* **Task to complete**
Go to the line with "Q: Tyrosine in" in the material below and copy from there through the line with "Q: Valine in", exactly. Pictures are not copied.

* **Supplied records**
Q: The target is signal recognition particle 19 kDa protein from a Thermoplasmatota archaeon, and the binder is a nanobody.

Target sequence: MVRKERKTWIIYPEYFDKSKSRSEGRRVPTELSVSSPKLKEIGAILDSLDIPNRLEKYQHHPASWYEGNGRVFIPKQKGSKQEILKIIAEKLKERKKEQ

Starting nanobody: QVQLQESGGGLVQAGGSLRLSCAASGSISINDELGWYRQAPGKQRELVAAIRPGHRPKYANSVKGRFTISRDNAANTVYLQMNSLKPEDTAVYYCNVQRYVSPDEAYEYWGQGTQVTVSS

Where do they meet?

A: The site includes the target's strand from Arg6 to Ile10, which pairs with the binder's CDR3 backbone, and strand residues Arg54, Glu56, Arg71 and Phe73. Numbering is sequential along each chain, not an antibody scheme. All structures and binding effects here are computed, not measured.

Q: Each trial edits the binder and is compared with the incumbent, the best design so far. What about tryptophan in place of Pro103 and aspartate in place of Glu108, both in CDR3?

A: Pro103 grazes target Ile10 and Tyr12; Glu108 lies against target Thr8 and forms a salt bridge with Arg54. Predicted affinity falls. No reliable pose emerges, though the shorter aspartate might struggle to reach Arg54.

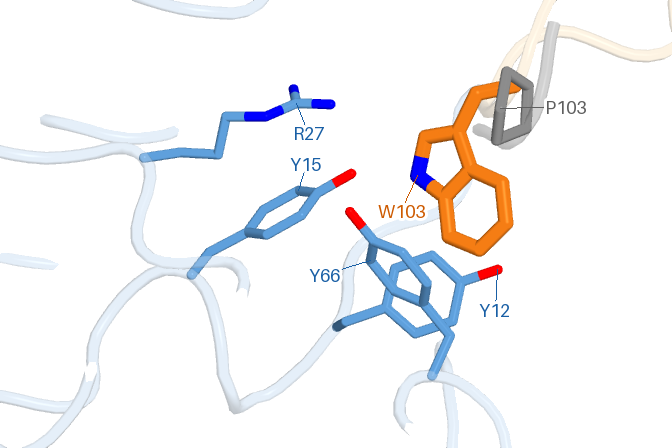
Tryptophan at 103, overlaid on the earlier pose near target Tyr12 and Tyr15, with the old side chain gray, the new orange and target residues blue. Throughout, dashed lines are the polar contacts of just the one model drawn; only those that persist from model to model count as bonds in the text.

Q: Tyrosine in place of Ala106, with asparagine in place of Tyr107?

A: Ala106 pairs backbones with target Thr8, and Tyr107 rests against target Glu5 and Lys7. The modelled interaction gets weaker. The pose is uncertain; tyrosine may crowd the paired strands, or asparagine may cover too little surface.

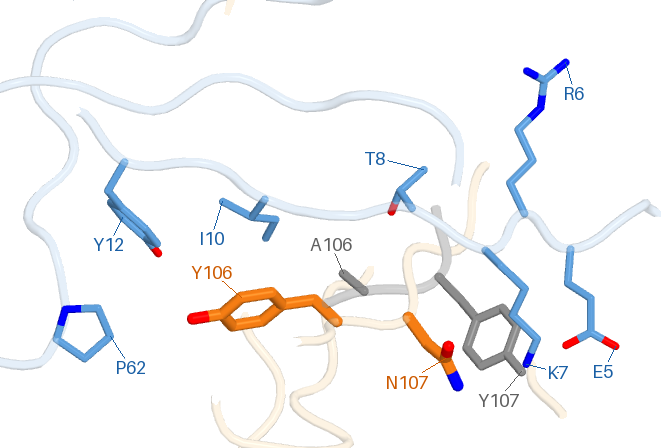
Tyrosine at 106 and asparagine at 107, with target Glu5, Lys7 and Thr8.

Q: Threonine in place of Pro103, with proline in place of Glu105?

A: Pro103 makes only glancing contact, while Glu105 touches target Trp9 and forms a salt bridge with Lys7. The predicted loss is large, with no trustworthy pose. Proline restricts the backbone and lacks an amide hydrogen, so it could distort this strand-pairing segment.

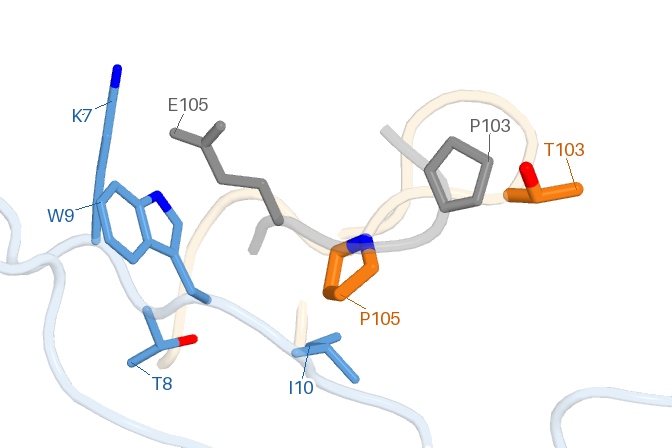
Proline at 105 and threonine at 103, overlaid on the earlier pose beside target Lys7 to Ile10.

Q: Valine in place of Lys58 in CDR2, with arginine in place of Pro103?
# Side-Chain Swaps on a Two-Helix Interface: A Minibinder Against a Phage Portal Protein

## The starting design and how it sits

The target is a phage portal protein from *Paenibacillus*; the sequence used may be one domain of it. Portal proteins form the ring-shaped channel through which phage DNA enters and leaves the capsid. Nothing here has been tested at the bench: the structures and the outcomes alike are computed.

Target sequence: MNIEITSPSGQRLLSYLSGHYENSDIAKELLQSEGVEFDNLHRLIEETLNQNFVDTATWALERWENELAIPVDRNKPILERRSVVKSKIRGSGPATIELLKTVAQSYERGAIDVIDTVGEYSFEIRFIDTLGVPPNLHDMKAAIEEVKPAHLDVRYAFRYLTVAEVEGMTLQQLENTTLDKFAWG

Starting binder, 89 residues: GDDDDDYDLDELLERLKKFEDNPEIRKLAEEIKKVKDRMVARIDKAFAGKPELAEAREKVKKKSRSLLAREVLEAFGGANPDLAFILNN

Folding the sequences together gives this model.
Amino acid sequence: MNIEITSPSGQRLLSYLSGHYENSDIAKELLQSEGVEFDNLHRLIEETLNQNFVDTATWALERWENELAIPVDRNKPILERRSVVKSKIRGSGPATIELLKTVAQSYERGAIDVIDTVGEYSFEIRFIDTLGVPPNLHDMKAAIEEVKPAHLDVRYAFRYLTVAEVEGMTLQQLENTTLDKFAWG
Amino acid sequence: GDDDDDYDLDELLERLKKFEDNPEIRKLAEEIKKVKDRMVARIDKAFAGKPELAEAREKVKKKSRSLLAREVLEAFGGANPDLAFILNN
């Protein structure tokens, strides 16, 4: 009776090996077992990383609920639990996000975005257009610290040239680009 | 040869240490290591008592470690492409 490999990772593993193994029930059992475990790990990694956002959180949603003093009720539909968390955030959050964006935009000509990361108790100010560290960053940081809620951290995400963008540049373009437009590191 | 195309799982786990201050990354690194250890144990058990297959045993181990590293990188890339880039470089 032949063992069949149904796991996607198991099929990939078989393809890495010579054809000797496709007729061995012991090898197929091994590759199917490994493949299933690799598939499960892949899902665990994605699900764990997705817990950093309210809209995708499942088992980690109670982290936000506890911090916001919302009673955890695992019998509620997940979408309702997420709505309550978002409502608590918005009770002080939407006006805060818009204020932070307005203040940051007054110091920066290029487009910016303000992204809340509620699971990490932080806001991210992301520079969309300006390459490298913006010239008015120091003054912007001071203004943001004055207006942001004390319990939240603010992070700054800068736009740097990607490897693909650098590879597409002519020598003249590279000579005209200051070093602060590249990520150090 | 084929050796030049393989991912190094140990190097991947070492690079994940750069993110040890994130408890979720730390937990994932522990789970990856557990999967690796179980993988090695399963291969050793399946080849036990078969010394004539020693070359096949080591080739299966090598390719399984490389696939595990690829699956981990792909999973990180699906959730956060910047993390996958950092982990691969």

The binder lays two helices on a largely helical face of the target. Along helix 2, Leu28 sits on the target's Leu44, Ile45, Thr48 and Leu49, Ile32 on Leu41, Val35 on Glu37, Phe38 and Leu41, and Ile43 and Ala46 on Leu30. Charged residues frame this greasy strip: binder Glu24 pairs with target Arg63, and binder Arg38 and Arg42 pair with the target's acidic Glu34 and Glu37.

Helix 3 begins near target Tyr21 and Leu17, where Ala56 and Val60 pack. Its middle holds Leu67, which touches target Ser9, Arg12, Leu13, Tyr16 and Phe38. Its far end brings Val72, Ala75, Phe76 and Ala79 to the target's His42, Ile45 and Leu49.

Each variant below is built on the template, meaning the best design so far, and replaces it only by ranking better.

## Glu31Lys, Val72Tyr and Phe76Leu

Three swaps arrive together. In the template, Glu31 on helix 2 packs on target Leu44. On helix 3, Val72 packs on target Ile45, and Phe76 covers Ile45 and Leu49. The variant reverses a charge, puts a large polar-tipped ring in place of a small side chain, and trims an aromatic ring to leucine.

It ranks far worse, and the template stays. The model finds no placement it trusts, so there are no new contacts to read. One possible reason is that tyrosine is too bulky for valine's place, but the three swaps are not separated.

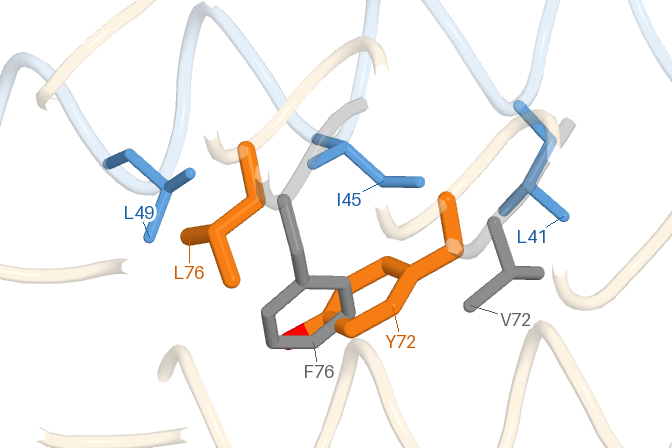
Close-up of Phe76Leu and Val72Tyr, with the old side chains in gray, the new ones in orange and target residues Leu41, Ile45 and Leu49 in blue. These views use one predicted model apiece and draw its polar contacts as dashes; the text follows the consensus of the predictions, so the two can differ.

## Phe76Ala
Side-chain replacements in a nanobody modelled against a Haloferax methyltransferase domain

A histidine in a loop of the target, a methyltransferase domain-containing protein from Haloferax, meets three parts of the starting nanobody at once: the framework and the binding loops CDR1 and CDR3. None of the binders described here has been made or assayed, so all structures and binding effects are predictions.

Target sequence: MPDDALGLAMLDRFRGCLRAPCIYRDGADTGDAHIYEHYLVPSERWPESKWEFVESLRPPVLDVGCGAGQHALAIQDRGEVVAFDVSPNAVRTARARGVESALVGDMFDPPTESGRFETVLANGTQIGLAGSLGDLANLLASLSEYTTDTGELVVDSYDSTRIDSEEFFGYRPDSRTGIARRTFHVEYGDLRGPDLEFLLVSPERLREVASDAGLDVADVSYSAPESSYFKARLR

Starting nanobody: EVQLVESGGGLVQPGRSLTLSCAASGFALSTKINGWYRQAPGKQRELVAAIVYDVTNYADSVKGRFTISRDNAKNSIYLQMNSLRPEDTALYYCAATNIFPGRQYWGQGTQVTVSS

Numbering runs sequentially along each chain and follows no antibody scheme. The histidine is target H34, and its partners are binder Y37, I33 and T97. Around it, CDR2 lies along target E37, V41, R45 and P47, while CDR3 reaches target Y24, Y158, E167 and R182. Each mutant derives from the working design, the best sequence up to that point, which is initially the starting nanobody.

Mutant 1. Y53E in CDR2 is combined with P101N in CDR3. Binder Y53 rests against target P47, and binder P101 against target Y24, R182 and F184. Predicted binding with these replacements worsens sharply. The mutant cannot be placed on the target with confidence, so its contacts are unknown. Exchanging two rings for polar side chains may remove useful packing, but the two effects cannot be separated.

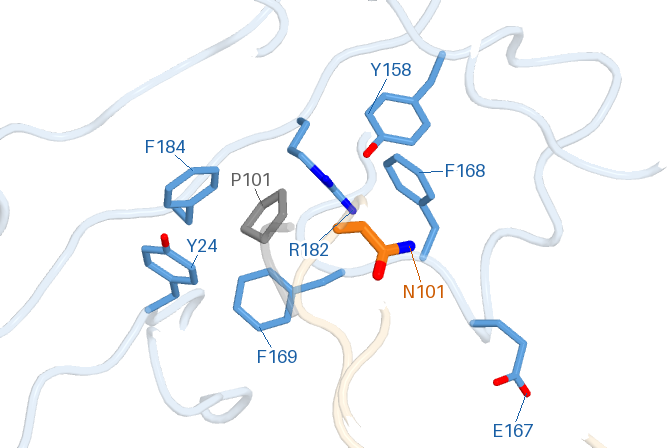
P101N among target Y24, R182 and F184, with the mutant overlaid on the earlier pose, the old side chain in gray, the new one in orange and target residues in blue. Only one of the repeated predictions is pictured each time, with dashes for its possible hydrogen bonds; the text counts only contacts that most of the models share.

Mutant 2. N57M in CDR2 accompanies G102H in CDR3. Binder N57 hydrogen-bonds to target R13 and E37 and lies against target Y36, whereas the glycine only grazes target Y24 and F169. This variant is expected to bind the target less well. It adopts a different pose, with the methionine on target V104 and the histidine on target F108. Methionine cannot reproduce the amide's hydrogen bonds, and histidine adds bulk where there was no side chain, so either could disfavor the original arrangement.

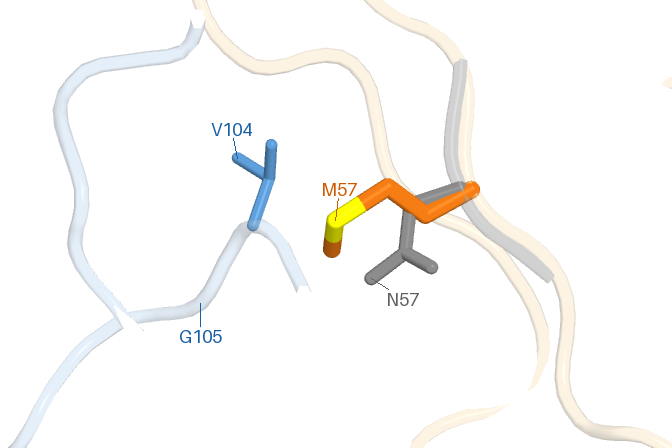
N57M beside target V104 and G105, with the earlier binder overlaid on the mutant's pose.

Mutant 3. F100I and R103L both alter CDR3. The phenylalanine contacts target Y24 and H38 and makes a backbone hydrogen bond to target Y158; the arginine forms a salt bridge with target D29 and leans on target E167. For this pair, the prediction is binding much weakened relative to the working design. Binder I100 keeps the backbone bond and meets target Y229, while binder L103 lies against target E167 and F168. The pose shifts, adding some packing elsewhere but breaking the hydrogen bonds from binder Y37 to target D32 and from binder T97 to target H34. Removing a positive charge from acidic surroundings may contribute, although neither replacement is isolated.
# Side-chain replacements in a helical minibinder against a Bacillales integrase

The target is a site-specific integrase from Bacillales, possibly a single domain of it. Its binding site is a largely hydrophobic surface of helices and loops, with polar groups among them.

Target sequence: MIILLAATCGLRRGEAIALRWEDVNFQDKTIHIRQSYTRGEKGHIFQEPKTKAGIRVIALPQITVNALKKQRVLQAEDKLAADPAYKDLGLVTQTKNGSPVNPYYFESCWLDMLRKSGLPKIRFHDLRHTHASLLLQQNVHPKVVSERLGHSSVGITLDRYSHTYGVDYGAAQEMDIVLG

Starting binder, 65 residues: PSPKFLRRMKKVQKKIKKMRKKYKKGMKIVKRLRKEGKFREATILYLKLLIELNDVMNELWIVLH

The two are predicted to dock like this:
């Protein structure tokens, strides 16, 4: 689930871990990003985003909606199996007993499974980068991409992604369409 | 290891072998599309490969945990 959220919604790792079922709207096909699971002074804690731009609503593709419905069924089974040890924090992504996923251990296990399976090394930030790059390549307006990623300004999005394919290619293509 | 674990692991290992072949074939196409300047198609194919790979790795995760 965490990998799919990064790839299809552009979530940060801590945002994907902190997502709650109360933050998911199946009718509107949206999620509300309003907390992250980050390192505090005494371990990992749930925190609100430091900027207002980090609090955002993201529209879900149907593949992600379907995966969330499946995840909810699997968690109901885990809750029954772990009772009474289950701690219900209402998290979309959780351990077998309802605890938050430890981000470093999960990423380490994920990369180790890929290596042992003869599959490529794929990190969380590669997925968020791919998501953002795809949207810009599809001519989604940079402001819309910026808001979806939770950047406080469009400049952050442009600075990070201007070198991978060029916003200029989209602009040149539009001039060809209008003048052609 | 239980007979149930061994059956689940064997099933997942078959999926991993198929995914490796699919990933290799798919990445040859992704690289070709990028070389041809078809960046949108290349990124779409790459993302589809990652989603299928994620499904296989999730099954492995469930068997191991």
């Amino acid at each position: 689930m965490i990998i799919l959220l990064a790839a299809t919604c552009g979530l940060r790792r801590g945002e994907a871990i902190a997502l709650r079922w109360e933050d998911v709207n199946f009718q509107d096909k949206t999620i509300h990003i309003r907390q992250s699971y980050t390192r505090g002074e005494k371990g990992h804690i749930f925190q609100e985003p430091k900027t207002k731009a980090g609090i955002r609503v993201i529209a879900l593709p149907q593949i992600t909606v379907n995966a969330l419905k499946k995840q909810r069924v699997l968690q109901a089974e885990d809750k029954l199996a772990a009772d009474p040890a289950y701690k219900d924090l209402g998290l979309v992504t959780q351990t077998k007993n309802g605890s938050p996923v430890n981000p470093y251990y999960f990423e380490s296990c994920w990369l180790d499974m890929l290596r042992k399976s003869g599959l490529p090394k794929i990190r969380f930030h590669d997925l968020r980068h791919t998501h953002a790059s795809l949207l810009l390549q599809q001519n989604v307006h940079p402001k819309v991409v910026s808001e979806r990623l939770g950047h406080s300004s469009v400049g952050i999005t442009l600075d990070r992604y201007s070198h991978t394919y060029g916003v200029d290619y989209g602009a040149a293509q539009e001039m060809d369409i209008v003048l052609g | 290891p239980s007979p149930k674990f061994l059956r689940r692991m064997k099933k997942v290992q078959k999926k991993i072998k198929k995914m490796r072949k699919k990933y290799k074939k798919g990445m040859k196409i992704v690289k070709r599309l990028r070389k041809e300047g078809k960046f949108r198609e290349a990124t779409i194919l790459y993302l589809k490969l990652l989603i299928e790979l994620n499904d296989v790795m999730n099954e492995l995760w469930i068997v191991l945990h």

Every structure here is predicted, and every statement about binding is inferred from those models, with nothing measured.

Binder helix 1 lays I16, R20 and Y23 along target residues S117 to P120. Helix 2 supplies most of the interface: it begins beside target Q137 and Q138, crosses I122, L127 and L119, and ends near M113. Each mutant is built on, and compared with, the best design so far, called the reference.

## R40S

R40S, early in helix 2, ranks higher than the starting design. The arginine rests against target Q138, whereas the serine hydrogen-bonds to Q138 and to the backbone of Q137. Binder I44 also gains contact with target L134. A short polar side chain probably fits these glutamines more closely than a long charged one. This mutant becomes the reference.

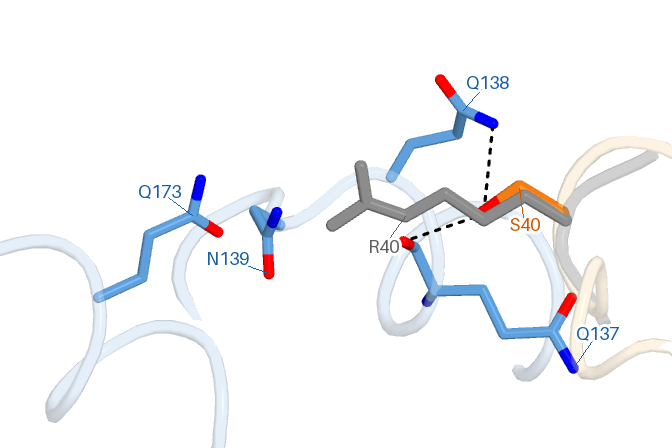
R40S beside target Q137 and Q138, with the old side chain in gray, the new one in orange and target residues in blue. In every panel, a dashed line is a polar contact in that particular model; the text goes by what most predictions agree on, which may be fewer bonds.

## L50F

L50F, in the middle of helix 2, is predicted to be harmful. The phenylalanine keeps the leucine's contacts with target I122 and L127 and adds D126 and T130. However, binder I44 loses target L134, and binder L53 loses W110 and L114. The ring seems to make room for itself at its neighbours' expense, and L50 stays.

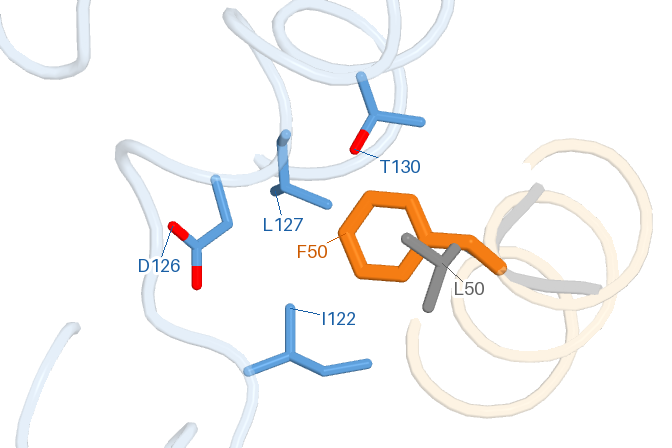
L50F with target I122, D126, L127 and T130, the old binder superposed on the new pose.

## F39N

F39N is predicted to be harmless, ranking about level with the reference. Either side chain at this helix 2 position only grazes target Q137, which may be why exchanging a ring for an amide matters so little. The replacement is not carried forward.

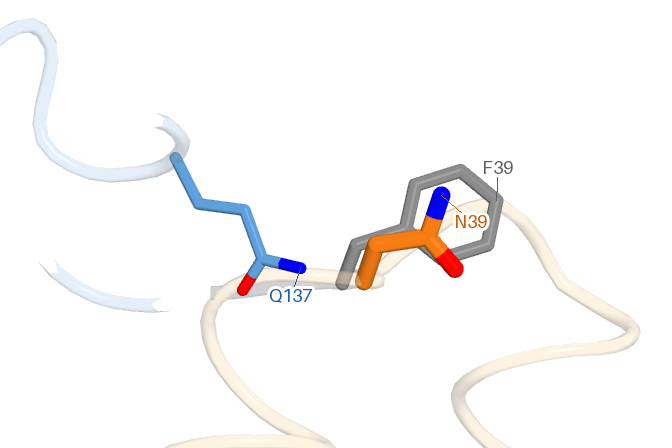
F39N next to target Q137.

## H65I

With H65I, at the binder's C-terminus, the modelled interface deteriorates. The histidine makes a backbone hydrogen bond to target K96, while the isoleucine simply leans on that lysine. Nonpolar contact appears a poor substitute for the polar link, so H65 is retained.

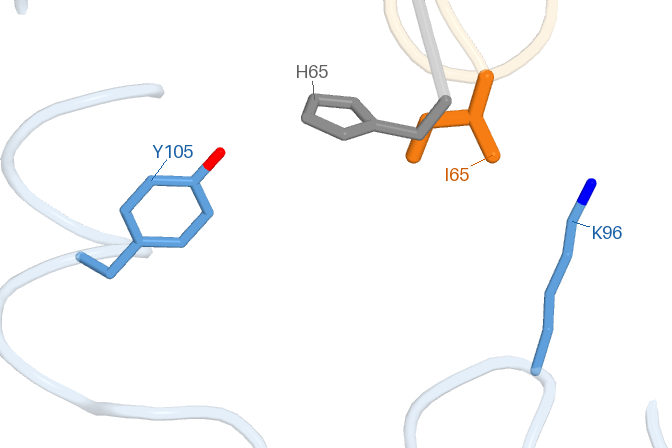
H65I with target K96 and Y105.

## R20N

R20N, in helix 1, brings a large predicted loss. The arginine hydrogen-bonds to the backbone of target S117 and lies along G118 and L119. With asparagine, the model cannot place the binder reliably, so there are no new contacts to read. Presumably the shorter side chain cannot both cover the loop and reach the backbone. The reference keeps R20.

* **Written reply**
Q: Tyrosine in place of Ala106, with asparagine in place of Tyr107?

A: Ala106 pairs backbones with target Thr8, and Tyr107 rests against target Glu5 and Lys7. The modelled interaction gets weaker. The pose is uncertain; tyrosine may crowd the paired strands, or asparagine may cover too little surface.

Tyrosine at 106 and asparagine at 107, with target Glu5, Lys7 and Thr8.

Q: Threonine in place of Pro103, with proline in place of Glu105?

A: Pro103 makes only glancing contact, while Glu105 touches target Trp9 and forms a salt bridge with Lys7. The predicted loss is large, with no trustworthy pose. Proline restricts the backbone and lacks an amide hydrogen, so it could distort this strand-pairing segment.

Proline at 105 and threonine at 103, overlaid on the earlier pose beside target Lys7 to Ile10.

Q: Valine in place of Lys58 in CDR2, with arginine in place of Pro103?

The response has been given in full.